Monday, September 14, 2009

The joy of stuff

I'm a little envious of people who don't feel an emotional attachment to inanimate objects, I wish I could be more like that. While I like fancy new gadgets, and covet so much more than I could ever dream of buying, there are some things that I just can't bare to part with no matter how old and tattered they become. My iPod is very much old school, but unless it decides to stop working I can't imagine wanting to replace it with a newer, sleeker model. It holds everything I could ever want to listen to, which is all I need it to do, and I feel a bit lost if I don't have it with me. I don't care that it's outdated and probably makes me very uncool, it's mine and I love it. I've driven the same car for almost 16 years, and I'm dreading the day that I have to replace it. I can admire other cars. I may even wonder what it would be like to drive something newer, with air conditioning and a CD player, but when I think about actually get rid of it I become quite emotional. I will even be a little offended on its behalf if people ask me when I'm getting a new car, as if it could be so easily discarded just because it's not shiny and new anymore.

Unfortunately my love of stuff means I'm also a bit of a hoarder. It's not something I do consciously, I just have a hard time throwing some things out. Not all things, mind you. In fact most things I will happily get rid of. But there are some things that I just keep much longer than I really need to. At least a couple of times a week I look at my neatly stacked piles of videos and think I really should do something about getting rid of them, especially considering I haven't had a working VCR for a couple of years now. Many I hadn't watched for years even when I did have a VCR, and the ones I did watch I've mostly replaced on DVD anyway, but I still find it hard to take the final step of throwing them out. I know they're not worth saving - they're certainly not in the same league as the vinyl records that I haven't listened to for 20 years but would never dream of parting with.

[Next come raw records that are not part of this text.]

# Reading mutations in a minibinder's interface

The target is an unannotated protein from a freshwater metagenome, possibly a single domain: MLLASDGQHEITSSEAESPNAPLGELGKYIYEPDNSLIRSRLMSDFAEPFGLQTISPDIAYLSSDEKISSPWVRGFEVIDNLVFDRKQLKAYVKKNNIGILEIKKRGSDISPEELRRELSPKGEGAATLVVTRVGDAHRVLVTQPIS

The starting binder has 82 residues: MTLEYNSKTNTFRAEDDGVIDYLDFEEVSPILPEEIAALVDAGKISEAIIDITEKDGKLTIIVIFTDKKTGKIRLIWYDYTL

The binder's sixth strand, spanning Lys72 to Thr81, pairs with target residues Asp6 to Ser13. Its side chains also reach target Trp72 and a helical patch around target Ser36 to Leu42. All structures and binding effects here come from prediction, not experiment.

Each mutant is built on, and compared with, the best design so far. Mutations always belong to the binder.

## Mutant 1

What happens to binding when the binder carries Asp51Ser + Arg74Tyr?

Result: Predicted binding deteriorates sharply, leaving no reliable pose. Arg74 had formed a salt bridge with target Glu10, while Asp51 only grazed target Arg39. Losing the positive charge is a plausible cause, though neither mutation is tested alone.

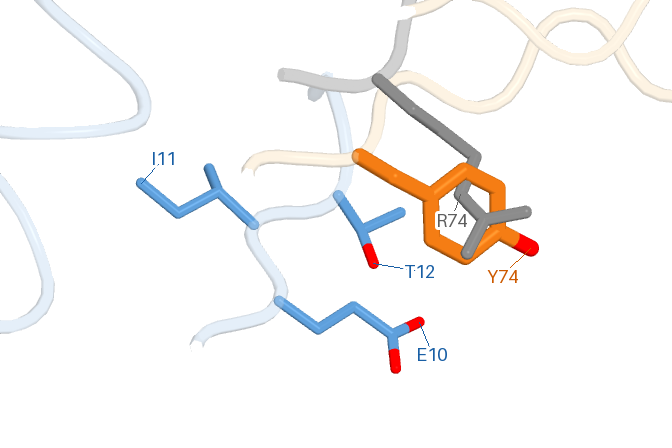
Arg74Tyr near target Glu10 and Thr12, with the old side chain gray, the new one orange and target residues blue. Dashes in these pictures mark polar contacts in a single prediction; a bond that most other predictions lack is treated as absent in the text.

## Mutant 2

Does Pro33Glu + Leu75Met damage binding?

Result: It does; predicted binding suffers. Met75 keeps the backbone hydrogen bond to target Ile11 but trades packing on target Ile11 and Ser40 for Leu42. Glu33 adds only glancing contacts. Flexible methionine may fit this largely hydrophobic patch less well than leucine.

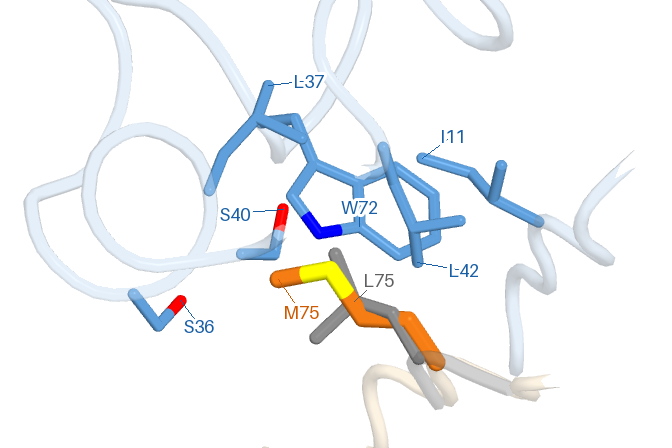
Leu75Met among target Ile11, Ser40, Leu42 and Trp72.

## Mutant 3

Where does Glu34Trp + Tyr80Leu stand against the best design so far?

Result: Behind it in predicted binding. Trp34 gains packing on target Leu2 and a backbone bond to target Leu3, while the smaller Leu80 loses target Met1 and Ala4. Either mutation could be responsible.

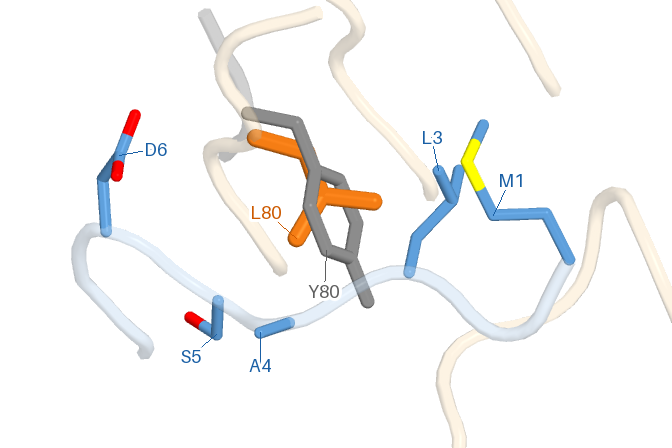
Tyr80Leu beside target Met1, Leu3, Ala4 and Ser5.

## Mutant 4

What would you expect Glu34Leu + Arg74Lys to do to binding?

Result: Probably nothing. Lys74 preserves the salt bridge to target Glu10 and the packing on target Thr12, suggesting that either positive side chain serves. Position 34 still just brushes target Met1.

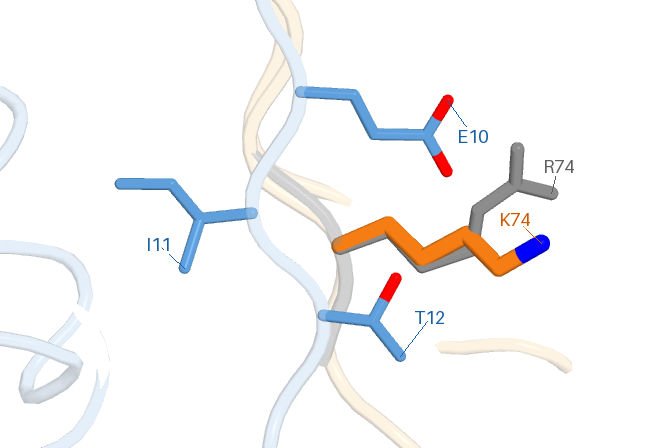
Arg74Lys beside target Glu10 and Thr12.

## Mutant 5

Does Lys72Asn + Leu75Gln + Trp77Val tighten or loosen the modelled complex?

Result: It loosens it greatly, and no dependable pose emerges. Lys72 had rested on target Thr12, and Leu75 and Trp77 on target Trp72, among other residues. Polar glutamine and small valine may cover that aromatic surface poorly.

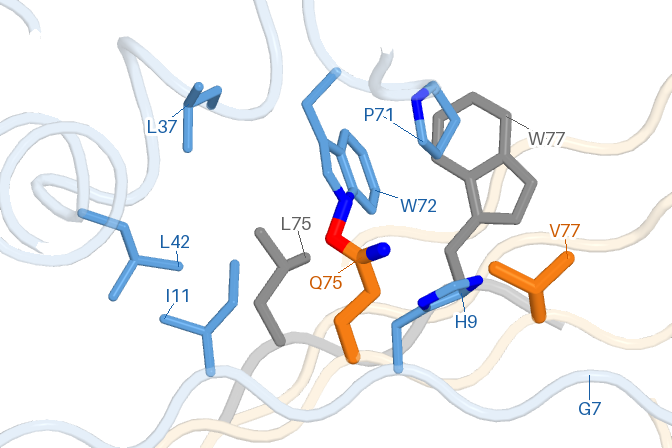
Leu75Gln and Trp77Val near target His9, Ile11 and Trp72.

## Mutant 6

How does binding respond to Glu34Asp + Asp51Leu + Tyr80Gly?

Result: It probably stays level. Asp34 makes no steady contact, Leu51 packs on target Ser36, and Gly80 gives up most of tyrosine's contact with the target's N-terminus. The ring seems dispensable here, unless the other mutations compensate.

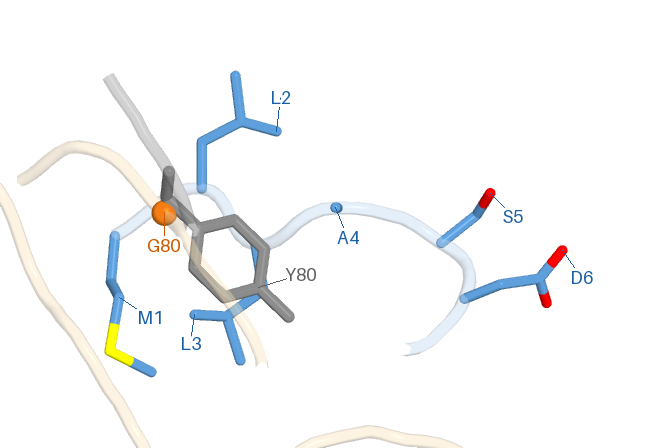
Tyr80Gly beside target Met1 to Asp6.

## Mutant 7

And I don't expect that video will ever make a comeback, so there's no reason to keep them. But still they sit there, in their nice, neat piles, mocking me and my inability to part with them. I can't imagine just binning them, although I guess I could always put them out on big rubbish day in the hope that someone will find them interesting enough to take. I love big rubbish day. I love that people will trawl the streets looking for treasures amongst other people's cast offs. And I'm always a little chuffed when someone deems my rubbish worthy of taking, and kind of offended when they don't. I've never had the patience for that kind of thing myself, and I really don't need any more stuff than I've got anyway, but I like that others are willing to put in the effort to rescue something wonderful that would just become landfill otherwise. It makes me feel a bit better about throwing things out if I know there's the possibility that someone else will take them home, and maybe even appreciate them as much as I have.